“既然這樣的話,我們來談個條件,做個生意,你覺得怎麼樣?”
“我可以聽聽看這生意怎麼做?”
“你問我一個問題,我回答了之後,你覺得滿意,換我問你一個問題。”盈盈建議著,“一來一往,有問有答,誰都沒吃虧到。
“不過前提是要說真話,不可以說謊騙人!沒說實話的人就……”她想了一想,“就臉上長瘡,變成一個大花臉。”
“這誓還真毒呀!”冷漓香忍不住笑了。
這算什麼毒誓呀,想必她萬分愛惜自己的容顏,因此覺得臉花了是全天下最悲慘的事吧。
“好吧,我先問。這瓶天王鎮毒丸哪來的?”
她立刻說:“一個老大夫給我的。換我了,你到底是誰?”
“等等,別那麼急,你的答案我還沒滿意,哪來的老大夫?他為什麼要給你這藥?他又怎麼知道我中了什麼毒?”
“好吧好吧,你真是羅唆麻煩!”盈盈隻好把那天如何遇到老大夫,還有他們的對答都告訴他。

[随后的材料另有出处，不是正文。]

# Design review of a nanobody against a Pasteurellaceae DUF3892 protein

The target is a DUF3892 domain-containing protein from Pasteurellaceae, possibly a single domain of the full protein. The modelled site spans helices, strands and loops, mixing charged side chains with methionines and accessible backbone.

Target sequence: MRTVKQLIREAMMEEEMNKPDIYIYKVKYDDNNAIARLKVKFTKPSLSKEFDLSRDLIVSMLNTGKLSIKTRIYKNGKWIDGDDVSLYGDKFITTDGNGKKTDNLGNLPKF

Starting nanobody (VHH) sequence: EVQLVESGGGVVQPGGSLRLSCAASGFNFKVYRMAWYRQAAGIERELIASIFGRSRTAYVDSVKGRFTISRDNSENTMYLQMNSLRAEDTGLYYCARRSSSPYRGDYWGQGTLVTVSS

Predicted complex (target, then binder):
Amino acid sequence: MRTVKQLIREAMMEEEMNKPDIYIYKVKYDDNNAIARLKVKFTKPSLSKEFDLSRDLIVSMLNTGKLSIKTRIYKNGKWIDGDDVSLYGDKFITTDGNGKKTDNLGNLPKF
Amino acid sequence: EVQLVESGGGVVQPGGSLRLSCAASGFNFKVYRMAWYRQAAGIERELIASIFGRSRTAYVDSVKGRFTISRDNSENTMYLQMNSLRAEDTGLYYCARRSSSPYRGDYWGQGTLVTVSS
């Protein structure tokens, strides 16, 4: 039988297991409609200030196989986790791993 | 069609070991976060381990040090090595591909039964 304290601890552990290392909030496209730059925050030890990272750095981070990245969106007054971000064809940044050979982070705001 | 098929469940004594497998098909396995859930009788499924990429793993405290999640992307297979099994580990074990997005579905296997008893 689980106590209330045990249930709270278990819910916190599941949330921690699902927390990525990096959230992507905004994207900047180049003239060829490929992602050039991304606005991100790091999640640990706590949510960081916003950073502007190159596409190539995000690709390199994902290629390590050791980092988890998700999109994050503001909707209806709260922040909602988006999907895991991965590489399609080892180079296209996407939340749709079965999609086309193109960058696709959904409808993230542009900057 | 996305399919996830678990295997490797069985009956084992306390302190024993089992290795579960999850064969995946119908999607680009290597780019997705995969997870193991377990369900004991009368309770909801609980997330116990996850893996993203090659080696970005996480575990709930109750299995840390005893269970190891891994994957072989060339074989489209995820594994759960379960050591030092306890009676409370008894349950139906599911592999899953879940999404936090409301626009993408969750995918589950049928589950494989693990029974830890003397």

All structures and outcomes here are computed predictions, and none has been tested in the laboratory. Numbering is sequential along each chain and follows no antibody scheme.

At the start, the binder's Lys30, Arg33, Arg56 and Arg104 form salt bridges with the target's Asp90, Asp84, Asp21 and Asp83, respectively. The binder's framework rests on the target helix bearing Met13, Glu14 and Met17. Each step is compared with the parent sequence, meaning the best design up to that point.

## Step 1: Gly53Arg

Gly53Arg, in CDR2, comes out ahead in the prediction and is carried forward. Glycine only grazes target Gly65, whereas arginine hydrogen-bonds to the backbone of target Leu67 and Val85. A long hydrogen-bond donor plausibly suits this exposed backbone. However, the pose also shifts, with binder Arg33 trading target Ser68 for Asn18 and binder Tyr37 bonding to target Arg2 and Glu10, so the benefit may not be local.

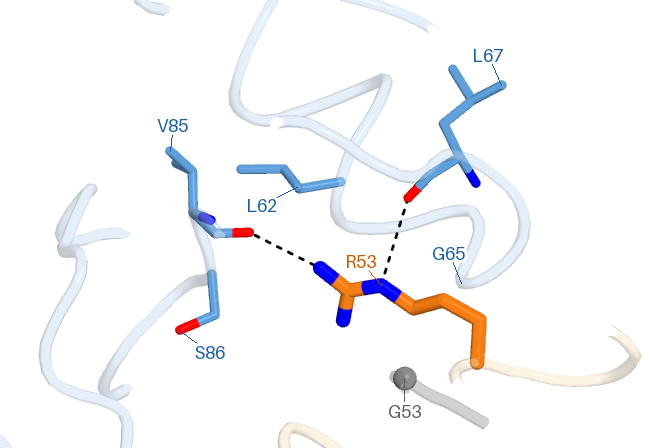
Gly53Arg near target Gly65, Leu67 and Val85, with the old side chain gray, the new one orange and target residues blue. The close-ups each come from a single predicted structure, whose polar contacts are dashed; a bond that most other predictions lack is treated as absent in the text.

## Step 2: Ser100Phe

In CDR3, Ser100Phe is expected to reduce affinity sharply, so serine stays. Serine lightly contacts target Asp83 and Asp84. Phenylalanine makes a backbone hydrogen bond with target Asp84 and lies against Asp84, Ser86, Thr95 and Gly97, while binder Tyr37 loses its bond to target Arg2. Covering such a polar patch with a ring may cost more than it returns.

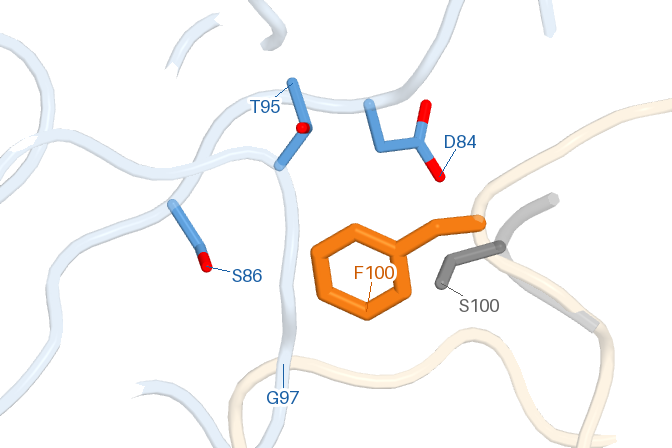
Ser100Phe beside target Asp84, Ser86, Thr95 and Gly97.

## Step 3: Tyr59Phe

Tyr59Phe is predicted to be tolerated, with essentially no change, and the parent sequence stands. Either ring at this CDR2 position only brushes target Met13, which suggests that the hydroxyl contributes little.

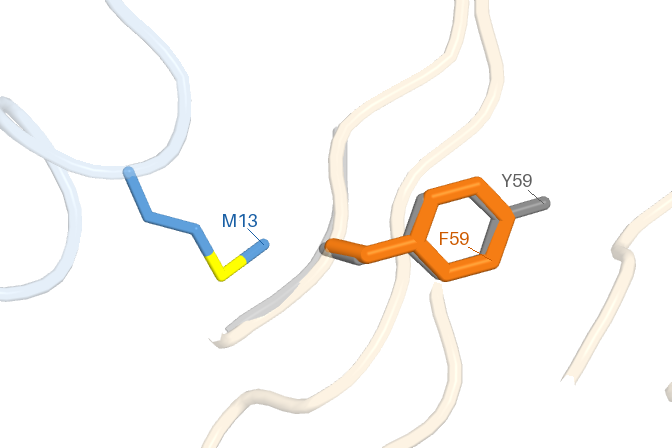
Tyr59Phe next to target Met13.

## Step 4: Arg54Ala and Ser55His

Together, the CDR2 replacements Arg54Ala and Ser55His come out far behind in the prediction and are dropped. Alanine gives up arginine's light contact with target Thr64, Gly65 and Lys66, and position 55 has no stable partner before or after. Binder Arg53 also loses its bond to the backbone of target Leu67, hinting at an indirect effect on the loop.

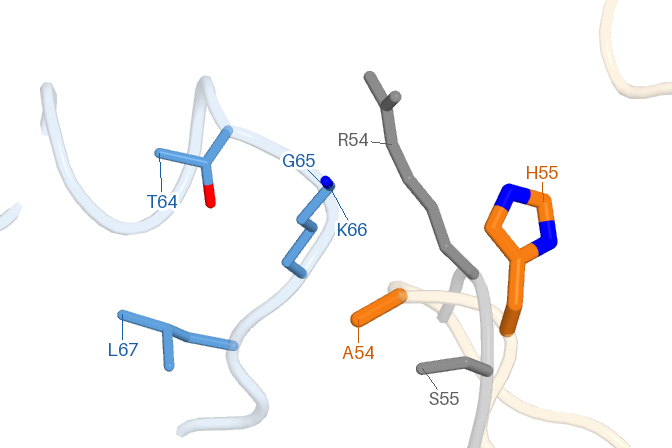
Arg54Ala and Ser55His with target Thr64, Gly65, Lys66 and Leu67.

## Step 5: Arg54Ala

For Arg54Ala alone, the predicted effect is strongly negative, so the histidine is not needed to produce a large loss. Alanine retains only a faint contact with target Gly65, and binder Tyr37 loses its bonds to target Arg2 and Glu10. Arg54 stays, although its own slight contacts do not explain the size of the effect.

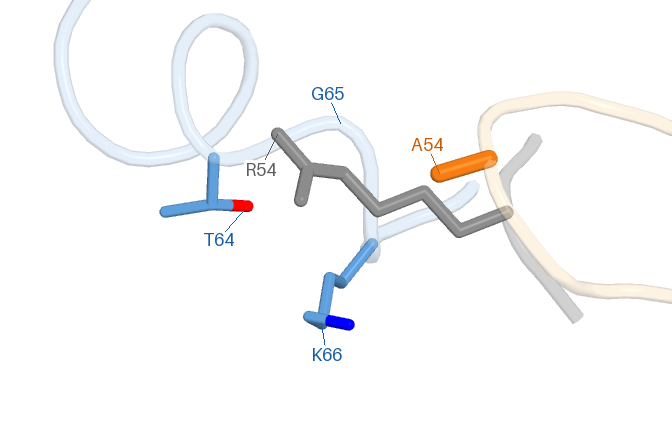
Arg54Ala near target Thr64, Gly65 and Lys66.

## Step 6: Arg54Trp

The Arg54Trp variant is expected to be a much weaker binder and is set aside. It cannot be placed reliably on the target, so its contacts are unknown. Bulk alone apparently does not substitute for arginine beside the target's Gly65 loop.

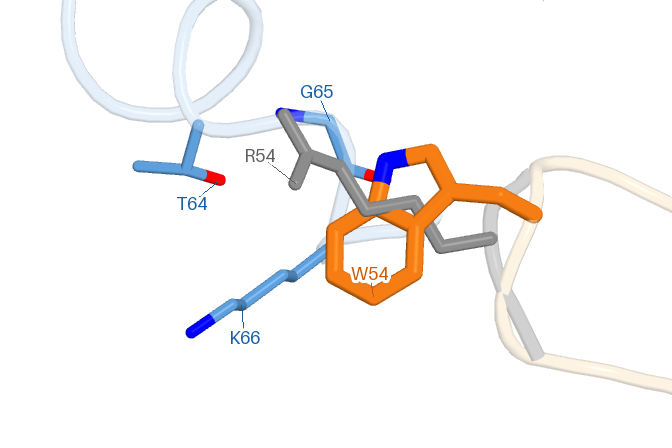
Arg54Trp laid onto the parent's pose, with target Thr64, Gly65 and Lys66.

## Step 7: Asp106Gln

冷漓香一聽,默不作聲卻也覺得這事情太過巧合,而且也太蹊蹺。
老大夫知道過山蠅,還擁有天王鎮毒丸,除了他的師父苗傑之外,這世上還有人練得出鎮毒丸,一看就說得出過山蠅嗎?
可是師父死了呀!
一個走方的老大夫能有這份本事嗎?他會那麼巧的剛好出現在那裏,又剛好有辦法先保他一命?
整件事情透露著蹊蹺和古怪,讓他覺得其中似乎另有玄機。
“喂喂喂!”
他陷入自己的思緒中,連盈盈喊了他好幾聲都恍若未聞。
“喂!你滿意了沒呀?”
他回過神來,“滿意了,現在可以回答你的問題了。”
“那你是不是應該先把我放下來?”她不滿的說:“好歹我是你的救命恩人,對我也該客氣一點。”
冷漓香把她放下來,隨手解開了她的穴道,“司徒姑娘,給你一個忠告,你想當好人之前得先認清楚,這個好人值不值得當。你並不確定人家是不是真心感激你的,不是嗎?”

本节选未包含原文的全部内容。